Data excerpts
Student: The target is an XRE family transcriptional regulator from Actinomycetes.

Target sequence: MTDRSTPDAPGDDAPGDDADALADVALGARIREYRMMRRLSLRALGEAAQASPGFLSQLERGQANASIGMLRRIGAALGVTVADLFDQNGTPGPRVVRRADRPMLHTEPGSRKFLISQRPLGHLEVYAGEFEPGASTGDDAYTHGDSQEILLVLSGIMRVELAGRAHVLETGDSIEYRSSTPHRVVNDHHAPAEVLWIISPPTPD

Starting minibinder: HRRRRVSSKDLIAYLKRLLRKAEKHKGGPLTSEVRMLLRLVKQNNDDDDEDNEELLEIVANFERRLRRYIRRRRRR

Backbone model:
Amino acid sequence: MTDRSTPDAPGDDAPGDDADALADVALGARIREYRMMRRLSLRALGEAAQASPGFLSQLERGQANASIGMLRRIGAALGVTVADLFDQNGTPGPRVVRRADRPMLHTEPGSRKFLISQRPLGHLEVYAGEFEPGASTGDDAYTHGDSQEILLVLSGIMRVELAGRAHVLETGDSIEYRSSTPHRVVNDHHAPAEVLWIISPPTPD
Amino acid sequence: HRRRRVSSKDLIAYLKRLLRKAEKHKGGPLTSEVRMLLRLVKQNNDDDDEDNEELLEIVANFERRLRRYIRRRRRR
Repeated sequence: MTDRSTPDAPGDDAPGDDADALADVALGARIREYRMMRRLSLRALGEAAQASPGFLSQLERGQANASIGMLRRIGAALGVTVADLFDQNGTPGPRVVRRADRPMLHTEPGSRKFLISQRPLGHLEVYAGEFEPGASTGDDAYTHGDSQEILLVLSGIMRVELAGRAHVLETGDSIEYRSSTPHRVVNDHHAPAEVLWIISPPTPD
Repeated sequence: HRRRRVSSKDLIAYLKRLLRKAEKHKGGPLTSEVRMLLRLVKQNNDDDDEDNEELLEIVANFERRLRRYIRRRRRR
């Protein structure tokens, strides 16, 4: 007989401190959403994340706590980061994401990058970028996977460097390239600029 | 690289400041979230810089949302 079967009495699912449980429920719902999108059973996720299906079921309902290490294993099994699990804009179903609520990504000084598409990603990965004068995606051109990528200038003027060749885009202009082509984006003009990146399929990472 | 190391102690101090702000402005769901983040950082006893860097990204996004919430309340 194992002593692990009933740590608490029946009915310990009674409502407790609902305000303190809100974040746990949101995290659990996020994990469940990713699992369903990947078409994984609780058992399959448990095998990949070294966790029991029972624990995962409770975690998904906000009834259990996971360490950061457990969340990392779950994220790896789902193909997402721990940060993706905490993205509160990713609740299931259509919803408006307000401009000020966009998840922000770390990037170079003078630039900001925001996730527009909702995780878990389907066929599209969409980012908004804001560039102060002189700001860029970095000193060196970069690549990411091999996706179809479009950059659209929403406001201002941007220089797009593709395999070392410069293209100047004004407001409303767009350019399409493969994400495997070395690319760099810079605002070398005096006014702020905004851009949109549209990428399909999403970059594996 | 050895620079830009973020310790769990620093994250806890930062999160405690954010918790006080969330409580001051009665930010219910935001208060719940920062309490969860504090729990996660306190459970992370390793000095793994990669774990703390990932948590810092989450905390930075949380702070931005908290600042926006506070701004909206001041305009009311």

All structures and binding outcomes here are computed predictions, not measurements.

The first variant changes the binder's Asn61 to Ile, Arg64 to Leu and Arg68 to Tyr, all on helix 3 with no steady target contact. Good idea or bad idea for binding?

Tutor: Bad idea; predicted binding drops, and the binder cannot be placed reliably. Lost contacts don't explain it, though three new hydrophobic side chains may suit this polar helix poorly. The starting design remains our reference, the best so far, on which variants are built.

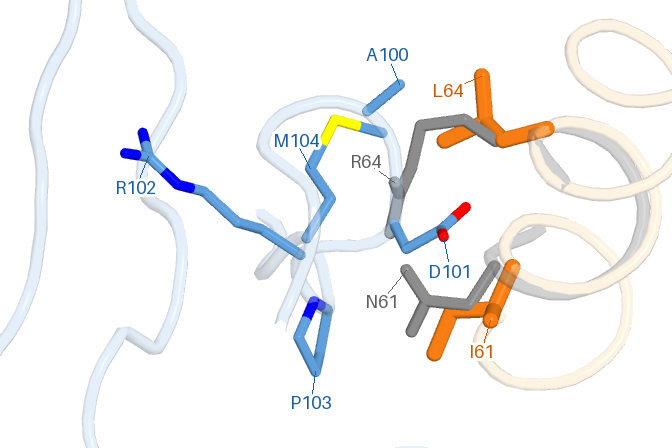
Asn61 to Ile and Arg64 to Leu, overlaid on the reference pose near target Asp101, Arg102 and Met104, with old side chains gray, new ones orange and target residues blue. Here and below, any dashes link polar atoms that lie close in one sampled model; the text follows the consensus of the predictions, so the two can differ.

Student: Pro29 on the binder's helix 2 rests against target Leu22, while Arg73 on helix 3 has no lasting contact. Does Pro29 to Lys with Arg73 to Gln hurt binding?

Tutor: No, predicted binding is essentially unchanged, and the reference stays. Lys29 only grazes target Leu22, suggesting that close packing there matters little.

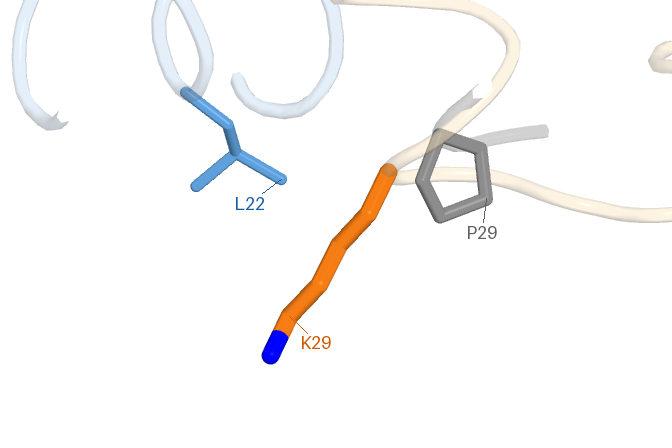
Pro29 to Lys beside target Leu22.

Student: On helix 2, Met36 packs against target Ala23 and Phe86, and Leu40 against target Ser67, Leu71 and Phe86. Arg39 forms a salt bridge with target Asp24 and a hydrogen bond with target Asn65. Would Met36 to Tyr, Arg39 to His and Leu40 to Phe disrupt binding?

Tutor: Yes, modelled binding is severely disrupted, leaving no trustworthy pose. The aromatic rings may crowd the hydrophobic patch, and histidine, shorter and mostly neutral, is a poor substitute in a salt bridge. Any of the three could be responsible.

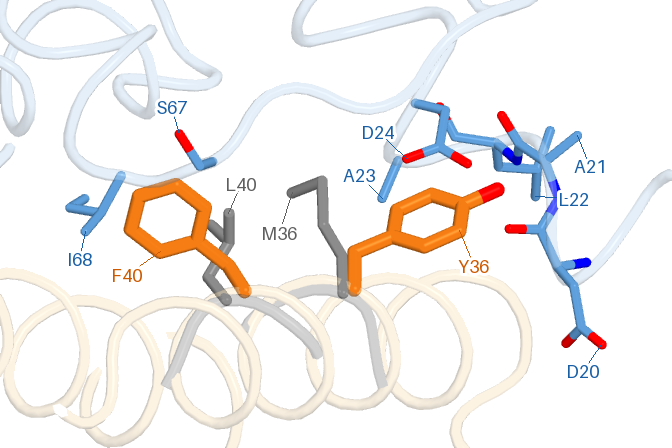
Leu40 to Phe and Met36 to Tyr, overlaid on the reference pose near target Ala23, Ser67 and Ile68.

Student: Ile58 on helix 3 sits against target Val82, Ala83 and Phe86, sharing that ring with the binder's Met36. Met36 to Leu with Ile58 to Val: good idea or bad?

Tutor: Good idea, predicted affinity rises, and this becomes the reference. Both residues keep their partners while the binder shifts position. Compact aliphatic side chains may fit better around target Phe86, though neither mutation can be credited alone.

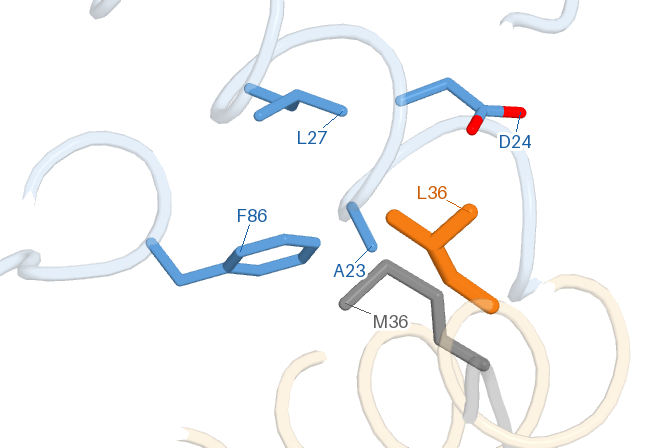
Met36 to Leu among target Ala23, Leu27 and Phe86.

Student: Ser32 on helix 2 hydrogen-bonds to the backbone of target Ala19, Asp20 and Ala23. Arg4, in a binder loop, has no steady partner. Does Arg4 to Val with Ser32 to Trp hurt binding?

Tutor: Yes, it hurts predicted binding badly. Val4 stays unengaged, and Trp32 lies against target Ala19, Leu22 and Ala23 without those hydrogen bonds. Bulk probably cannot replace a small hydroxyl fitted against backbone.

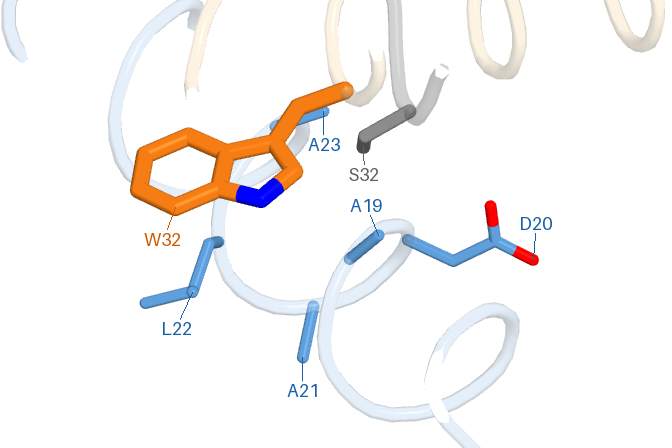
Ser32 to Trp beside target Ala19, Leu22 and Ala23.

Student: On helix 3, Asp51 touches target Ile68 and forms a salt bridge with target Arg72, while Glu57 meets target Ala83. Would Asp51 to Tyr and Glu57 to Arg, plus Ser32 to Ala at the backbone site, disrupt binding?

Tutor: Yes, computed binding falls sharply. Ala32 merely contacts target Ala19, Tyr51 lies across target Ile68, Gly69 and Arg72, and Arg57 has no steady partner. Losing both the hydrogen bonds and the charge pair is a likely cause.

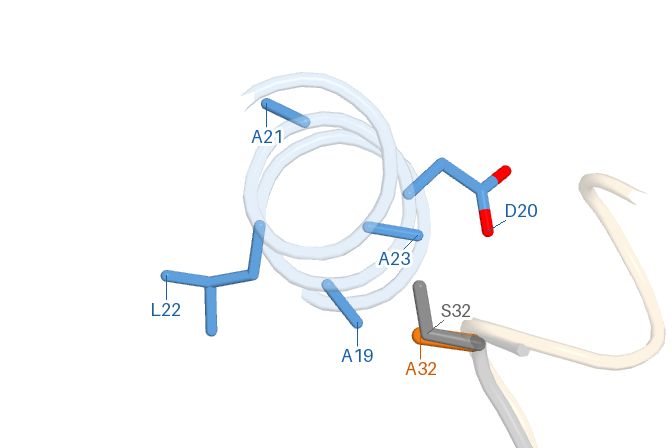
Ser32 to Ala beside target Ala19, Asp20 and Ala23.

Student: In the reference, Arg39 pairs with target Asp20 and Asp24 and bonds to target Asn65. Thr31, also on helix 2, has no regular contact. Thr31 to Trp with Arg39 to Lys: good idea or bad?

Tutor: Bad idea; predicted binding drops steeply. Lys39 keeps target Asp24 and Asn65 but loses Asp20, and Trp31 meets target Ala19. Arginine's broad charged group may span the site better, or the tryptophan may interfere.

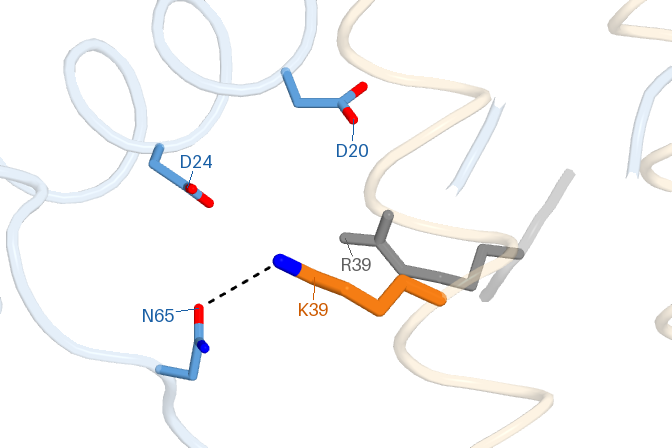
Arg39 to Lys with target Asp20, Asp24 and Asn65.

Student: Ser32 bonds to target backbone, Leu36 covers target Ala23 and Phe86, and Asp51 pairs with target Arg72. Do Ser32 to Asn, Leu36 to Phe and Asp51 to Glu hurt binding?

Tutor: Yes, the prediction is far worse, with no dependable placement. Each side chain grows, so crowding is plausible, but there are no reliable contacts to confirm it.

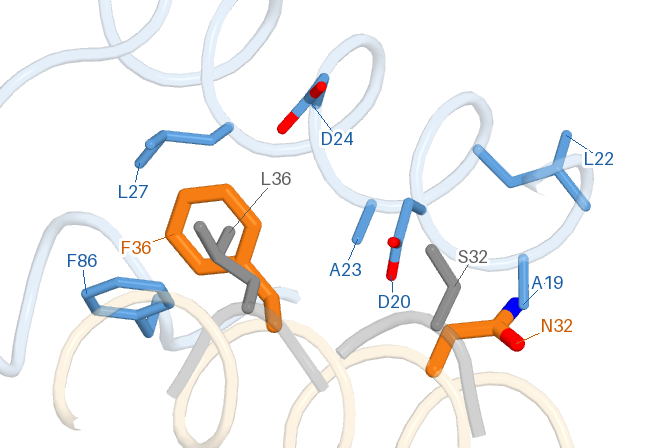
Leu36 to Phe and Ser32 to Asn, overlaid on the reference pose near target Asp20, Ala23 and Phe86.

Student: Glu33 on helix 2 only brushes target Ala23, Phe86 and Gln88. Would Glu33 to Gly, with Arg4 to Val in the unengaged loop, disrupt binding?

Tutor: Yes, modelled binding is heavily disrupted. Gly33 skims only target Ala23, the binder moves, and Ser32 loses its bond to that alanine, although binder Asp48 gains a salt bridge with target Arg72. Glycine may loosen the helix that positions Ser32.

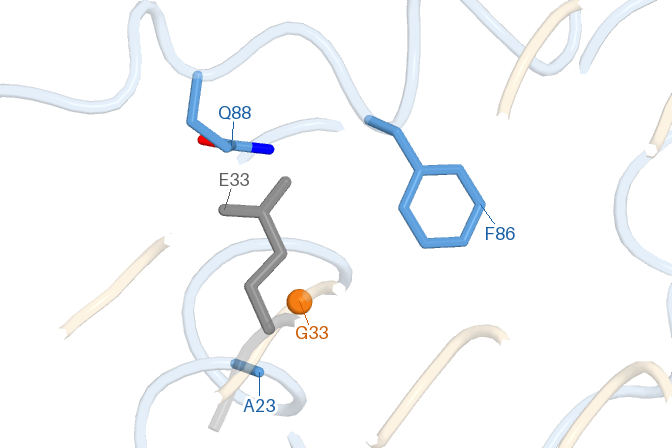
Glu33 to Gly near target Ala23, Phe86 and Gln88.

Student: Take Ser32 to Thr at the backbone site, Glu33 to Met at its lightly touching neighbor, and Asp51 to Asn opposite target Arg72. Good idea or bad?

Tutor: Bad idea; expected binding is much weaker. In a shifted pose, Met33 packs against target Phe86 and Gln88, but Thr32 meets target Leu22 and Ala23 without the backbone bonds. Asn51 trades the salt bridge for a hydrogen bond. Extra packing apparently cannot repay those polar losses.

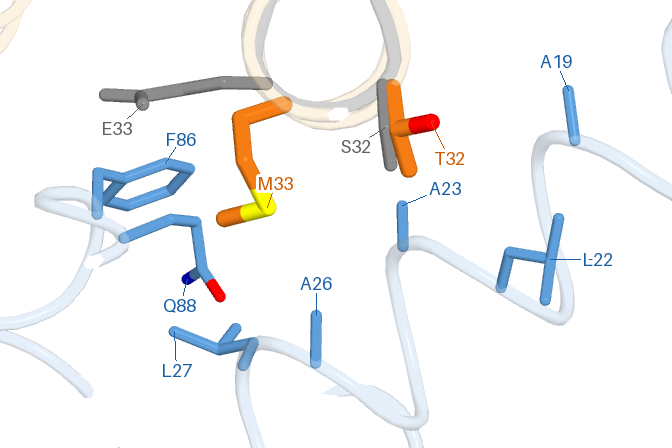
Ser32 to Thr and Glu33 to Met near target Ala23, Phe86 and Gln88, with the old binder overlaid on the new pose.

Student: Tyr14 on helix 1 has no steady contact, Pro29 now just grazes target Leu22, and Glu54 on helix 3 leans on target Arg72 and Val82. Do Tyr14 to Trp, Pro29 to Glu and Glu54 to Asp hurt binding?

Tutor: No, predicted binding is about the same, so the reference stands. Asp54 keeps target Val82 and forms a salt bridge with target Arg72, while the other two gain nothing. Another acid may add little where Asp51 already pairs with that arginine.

> **Prompt**:
Where in the entries above does the word "HRRRRVSSKDLIAYLKRLLRKAEKHKGGPLTSEVRMLLRLVKQNNDDDDEDNEELLEIVANFERRLRRYIRRRRRR" appear? Copy each line that has it.

> **Answer to this exercise**:
Starting minibinder: HRRRRVSSKDLIAYLKRLLRKAEKHKGGPLTSEVRMLLRLVKQNNDDDDEDNEELLEIVANFERRLRRYIRRRRRR
Amino acid sequence: HRRRRVSSKDLIAYLKRLLRKAEKHKGGPLTSEVRMLLRLVKQNNDDDDEDNEELLEIVANFERRLRRYIRRRRRR
Repeated sequence: HRRRRVSSKDLIAYLKRLLRKAEKHKGGPLTSEVRMLLRLVKQNNDDDDEDNEELLEIVANFERRLRRYIRRRRRR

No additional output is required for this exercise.